It is difficult to envision an economy which is the fastest growing consumer market, to be a victim of unsold homes and, paradoxically, rising home prices.The most dramatic rise in has been witnessed in housing prices in 70 Chinese cities, in the past year. Average prices rose by 7.3 percent in June 2016, year-on-year. This trend of increasing prices marked its arrival from December 2010 (house price data being available from this particular time period). An increase of 17 percent until the second quarter of 2015 (see graph), and of about 23 percent until recently, in select large cities in China. Price of houses in major cities of China have increased in the range of 19 to 48 percent.The price rise is reflected in the number of loans that increased in value by 24 percent, year-on-year, this June. Nevertheless, so have outstanding loans; both real estate development loans and individual loans rose in value.
The last two years of monetary easing policies by the Peoples Bank of China has been a significant reason for such volatile, if not increasing house prices. Increase in money supply, created by decrease in interest rates, or in other words, monetary easing has resulted in this upsurge of house prices. Less expensive mortgages and loans have given builders and developers more confidence in their prices. Surprisingly, increase in purchasing power lead to higher increase in house prices, defying behavioural economic notions in a certain way. Some more reasons for surging prices may be the ever-increasing number of young IT employees, higher rates of urbanisation, and increased FDI to tech start-ups and businesses. More importantly, the recent slowdown in the economy, since 2013, made some States relax their purchase restrictions on housing. This has also lead to a medium to high increase in house prices.
The revision of policies on mortgages, once in 2007 and another time in 2008 and again in 2010, in order to revive the housing market, was perhaps one reason for the prompt increase in house prices, in the medium term.

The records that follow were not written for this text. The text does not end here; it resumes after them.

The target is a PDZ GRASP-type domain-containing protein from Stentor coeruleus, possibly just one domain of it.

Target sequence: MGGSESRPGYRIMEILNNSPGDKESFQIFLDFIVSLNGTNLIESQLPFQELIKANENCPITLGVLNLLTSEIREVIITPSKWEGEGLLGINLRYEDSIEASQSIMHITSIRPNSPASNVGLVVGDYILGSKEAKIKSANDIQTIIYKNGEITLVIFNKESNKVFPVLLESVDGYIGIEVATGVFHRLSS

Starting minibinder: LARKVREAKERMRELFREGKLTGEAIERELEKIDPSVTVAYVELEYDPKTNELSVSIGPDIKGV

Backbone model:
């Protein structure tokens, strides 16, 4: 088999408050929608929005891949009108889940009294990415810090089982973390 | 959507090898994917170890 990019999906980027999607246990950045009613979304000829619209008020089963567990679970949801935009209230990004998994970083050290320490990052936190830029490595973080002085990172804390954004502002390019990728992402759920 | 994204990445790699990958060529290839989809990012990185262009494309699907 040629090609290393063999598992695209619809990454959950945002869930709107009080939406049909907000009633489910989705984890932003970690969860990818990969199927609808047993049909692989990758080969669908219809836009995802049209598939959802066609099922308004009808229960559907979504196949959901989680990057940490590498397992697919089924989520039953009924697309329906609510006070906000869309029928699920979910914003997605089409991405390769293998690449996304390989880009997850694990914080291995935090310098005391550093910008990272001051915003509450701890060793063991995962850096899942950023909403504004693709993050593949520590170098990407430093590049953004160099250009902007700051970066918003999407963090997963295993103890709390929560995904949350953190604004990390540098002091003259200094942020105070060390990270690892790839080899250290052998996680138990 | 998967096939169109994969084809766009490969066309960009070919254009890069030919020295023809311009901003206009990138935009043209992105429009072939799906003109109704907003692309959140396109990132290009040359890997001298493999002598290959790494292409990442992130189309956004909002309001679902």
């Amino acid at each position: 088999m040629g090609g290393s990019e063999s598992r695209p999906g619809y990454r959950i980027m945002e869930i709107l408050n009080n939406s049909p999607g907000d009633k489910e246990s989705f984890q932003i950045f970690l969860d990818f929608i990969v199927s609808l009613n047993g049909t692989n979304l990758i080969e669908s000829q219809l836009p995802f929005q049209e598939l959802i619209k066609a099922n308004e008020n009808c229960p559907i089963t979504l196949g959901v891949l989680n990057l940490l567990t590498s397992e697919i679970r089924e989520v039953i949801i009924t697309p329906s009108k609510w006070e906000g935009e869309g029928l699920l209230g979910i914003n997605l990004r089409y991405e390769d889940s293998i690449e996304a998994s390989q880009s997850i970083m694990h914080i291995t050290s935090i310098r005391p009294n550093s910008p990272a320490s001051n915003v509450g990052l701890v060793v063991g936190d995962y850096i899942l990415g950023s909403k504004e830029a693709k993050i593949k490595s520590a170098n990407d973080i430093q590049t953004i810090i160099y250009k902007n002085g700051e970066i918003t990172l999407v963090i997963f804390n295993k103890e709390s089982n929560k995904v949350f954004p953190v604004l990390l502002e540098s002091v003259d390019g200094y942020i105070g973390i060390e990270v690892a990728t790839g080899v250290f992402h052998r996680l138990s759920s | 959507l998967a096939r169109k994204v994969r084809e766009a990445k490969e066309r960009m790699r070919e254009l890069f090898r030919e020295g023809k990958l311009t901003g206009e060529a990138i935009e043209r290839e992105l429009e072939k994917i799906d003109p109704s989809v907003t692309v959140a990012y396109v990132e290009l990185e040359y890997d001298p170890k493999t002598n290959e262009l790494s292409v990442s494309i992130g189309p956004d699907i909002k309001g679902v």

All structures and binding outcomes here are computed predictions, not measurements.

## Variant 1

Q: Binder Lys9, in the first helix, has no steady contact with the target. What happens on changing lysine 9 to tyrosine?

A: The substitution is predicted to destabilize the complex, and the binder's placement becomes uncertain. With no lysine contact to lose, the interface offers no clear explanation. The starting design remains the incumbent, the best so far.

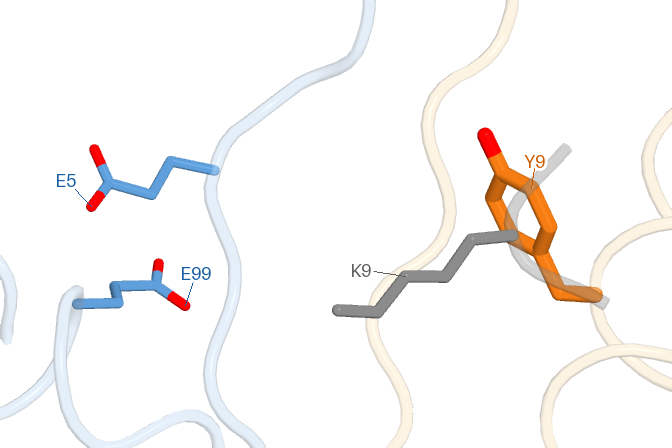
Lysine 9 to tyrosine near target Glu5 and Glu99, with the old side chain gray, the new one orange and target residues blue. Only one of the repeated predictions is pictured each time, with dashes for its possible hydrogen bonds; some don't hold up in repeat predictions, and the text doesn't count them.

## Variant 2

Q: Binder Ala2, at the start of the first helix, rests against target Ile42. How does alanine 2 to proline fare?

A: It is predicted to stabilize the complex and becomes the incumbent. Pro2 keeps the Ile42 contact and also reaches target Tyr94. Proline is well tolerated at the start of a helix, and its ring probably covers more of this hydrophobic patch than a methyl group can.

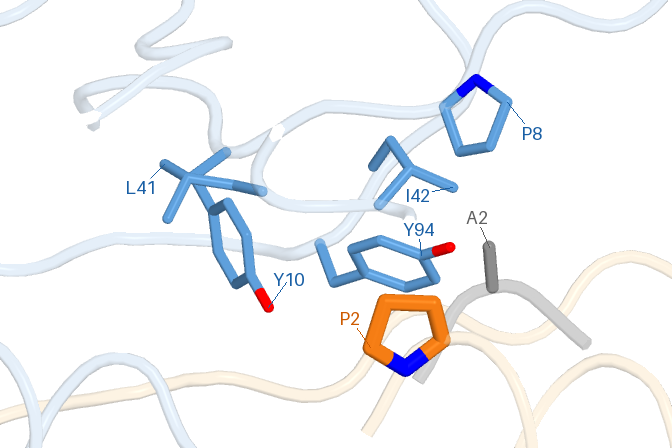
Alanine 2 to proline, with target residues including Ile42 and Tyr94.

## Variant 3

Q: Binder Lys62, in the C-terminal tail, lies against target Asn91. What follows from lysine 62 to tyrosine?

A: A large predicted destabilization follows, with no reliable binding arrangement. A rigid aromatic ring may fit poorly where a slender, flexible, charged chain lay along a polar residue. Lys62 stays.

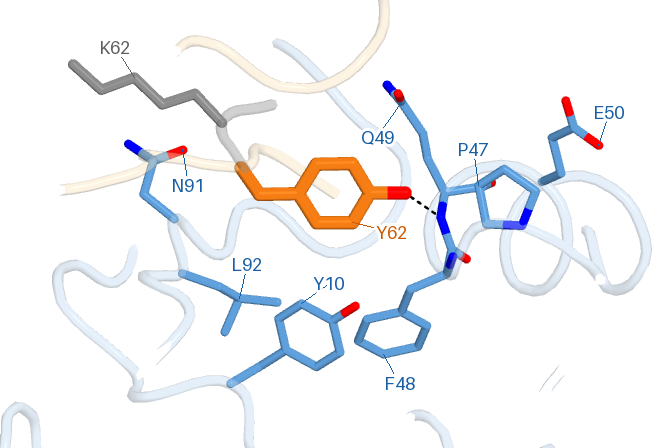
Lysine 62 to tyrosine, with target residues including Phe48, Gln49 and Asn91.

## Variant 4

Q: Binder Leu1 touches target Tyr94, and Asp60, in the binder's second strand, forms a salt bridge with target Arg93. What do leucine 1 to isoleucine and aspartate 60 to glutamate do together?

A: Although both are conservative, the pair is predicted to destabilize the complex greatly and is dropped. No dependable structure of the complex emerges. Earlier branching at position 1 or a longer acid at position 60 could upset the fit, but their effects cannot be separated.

What may have been too much intervention by the government, will perhaps provide a stance that the housing market is too important a part of the economy, to fail; and that the government will duly play its part in accommodating both the consumer and the supplier. An attempt to establish a link between monetary policy and the macro prudential policy is being made earnestly by the Chinese government. It has been recognised that interest rate cannot be the sole instrument in policy implementation. The use of macroprudential instruments, especially towards the housing market, has been quite extensive since 2006. The tools have helped in leveraging house prices, credit, mortgages and therefore purchasing power of consumers. A subprime crisis in China seems far-fetched, currently.